- Task item:
Using the word "among" as the filter, copy each matching line from the records.

__________

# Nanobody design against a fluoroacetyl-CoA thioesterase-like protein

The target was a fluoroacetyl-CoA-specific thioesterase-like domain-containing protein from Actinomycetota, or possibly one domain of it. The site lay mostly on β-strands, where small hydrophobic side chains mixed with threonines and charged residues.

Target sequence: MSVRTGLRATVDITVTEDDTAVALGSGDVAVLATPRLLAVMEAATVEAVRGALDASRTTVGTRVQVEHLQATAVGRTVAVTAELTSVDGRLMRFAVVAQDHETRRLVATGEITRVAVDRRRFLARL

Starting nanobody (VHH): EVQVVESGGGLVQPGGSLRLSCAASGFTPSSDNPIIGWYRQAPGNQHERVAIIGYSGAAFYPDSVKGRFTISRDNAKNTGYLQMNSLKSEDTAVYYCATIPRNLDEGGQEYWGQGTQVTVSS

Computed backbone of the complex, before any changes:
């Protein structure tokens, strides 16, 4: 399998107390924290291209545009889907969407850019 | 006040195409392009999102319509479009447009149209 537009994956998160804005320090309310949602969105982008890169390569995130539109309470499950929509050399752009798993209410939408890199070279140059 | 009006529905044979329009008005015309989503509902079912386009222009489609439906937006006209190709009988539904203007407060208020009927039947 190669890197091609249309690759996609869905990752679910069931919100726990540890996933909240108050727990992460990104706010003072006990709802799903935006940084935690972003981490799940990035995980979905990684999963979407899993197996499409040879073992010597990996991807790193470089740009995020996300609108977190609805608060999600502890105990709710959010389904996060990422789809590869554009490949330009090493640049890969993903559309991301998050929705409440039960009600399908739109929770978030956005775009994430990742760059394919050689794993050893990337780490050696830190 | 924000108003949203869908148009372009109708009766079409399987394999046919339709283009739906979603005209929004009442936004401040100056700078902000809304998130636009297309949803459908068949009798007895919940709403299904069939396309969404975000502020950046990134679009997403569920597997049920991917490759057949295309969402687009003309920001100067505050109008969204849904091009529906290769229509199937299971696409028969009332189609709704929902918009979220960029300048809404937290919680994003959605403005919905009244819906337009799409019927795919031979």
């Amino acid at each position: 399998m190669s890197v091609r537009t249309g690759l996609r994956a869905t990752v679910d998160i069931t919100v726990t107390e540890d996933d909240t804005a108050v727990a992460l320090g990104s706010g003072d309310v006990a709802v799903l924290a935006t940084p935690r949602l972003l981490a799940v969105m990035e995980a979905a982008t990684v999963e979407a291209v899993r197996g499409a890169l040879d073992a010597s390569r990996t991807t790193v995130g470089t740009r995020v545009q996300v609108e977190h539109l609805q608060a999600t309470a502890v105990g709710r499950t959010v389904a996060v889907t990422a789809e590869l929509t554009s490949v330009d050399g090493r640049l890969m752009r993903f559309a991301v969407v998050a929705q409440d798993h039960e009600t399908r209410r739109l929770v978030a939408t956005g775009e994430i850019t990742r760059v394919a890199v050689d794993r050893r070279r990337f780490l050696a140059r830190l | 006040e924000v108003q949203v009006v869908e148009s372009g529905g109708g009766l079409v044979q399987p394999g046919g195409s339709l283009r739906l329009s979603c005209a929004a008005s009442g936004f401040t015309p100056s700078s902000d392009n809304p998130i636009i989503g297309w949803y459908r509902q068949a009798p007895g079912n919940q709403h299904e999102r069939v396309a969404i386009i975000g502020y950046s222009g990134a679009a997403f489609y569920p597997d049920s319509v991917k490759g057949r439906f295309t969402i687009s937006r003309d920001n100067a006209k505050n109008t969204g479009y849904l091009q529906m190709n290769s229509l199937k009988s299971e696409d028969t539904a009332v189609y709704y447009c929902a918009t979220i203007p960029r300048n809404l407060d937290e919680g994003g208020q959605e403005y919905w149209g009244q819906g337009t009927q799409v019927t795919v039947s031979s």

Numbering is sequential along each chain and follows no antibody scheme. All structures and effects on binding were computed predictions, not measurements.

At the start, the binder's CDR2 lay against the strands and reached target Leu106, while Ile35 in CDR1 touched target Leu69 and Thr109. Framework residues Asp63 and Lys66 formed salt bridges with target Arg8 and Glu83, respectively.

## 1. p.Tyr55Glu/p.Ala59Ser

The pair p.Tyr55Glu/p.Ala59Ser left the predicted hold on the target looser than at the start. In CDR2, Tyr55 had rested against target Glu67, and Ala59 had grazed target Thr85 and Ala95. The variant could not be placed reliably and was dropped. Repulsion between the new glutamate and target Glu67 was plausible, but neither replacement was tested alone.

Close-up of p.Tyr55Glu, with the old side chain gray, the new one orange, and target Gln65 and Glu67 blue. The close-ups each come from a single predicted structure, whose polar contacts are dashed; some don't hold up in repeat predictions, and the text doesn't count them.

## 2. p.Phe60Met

__________

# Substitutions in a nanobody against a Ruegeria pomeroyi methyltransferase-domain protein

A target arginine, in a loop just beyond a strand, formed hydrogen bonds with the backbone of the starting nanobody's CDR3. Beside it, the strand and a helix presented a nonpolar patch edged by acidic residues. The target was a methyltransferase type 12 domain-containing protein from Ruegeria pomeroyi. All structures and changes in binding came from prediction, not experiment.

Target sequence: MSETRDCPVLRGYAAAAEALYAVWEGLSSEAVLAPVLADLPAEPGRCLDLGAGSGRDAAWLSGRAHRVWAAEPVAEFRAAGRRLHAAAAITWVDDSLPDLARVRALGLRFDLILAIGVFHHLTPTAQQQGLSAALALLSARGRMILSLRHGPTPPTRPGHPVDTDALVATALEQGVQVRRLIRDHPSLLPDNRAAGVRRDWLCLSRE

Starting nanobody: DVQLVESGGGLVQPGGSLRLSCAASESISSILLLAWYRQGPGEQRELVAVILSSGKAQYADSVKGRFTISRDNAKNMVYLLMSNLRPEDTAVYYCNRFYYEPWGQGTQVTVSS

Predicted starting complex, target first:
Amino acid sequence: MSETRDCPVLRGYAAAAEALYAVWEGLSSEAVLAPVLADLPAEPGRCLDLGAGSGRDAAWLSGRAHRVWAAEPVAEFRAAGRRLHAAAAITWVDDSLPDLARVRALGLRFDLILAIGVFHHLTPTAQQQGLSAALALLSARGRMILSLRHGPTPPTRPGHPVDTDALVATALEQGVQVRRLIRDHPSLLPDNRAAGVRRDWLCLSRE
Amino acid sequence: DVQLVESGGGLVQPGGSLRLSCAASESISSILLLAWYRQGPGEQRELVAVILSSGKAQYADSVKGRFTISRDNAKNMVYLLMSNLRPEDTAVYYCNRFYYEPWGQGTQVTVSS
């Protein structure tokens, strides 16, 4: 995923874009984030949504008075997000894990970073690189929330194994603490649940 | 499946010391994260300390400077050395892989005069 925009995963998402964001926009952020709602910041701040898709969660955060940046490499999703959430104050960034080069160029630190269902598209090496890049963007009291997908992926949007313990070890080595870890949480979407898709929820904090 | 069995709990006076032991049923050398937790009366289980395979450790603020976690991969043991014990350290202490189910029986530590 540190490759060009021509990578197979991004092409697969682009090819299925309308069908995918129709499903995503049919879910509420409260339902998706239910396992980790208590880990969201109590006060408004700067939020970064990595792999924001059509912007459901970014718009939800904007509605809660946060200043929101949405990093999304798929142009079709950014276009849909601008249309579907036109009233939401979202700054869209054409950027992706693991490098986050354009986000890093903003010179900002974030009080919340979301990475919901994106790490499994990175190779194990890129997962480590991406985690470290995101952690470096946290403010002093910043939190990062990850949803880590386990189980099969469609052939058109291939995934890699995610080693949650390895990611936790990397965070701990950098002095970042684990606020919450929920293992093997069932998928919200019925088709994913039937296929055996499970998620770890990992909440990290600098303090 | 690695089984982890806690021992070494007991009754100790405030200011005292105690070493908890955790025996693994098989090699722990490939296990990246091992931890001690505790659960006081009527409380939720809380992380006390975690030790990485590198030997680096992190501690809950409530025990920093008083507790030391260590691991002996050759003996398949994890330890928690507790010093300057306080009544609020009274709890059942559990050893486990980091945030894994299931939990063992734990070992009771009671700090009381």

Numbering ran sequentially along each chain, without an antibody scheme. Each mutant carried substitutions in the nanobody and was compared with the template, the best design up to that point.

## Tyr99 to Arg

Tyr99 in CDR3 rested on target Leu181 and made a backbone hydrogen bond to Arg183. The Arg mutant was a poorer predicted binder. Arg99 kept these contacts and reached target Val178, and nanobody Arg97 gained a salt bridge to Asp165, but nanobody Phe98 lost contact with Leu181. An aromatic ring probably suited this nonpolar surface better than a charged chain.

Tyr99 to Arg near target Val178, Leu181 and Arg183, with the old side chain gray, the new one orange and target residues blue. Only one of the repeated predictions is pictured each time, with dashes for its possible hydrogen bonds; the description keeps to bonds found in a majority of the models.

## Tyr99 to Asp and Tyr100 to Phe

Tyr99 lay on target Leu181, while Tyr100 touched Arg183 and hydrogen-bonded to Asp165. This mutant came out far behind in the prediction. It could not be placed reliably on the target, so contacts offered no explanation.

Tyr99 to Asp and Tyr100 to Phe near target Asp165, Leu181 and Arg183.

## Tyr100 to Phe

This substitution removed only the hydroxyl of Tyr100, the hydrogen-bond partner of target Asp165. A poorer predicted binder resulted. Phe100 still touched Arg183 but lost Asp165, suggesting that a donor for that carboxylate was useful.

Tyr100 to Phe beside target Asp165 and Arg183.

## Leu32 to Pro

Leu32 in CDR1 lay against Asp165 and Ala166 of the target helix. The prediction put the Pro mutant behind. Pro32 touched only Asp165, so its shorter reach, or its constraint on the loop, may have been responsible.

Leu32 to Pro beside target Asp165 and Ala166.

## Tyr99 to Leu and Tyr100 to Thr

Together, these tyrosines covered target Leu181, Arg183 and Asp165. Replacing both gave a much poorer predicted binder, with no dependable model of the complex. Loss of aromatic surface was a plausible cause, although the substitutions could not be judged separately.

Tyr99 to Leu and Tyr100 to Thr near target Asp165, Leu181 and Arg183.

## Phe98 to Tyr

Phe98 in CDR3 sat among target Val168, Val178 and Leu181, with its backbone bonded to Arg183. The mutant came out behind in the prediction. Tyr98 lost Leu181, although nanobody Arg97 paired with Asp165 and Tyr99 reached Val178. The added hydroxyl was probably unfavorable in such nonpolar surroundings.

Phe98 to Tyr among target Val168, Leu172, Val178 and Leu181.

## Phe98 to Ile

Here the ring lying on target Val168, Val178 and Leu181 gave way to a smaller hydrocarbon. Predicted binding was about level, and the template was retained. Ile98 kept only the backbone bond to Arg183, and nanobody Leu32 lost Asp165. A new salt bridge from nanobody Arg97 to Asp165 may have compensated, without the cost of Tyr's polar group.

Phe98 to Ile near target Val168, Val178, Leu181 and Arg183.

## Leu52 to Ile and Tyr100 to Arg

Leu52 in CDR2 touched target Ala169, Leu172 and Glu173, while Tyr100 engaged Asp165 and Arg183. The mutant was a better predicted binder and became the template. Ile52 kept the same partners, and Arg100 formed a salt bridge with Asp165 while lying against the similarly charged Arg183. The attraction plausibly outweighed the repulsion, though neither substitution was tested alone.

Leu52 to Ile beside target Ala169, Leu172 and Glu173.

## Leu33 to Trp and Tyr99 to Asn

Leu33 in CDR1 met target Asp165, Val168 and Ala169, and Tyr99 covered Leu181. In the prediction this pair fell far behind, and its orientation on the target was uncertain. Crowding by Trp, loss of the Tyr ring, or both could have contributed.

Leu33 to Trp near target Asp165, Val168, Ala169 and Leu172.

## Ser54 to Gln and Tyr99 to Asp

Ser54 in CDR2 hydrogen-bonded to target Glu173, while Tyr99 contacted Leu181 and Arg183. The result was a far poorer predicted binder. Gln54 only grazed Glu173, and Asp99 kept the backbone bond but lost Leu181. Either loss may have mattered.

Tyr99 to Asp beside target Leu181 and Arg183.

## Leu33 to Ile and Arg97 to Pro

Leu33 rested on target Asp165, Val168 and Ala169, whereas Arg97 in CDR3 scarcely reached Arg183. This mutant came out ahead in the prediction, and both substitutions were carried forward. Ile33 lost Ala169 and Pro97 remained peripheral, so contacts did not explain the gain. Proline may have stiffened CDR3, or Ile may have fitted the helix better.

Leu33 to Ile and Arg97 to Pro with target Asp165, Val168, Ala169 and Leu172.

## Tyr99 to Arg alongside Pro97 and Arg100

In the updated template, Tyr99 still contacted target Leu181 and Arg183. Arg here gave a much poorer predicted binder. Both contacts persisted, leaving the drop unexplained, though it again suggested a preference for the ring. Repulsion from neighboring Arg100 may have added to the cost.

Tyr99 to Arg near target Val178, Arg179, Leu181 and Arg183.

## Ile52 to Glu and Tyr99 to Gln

__________

- Result below:
Phe98 in CDR3 sat among target Val168, Val178 and Leu181, with its backbone bonded to Arg183. The mutant came out behind in the prediction. Tyr98 lost Leu181, although nanobody Arg97 paired with Asp165 and Tyr99 reached Val178. The added hydroxyl was probably unfavorable in such nonpolar surroundings.
Phe98 to Tyr among target Val168, Leu172, Val178 and Leu181.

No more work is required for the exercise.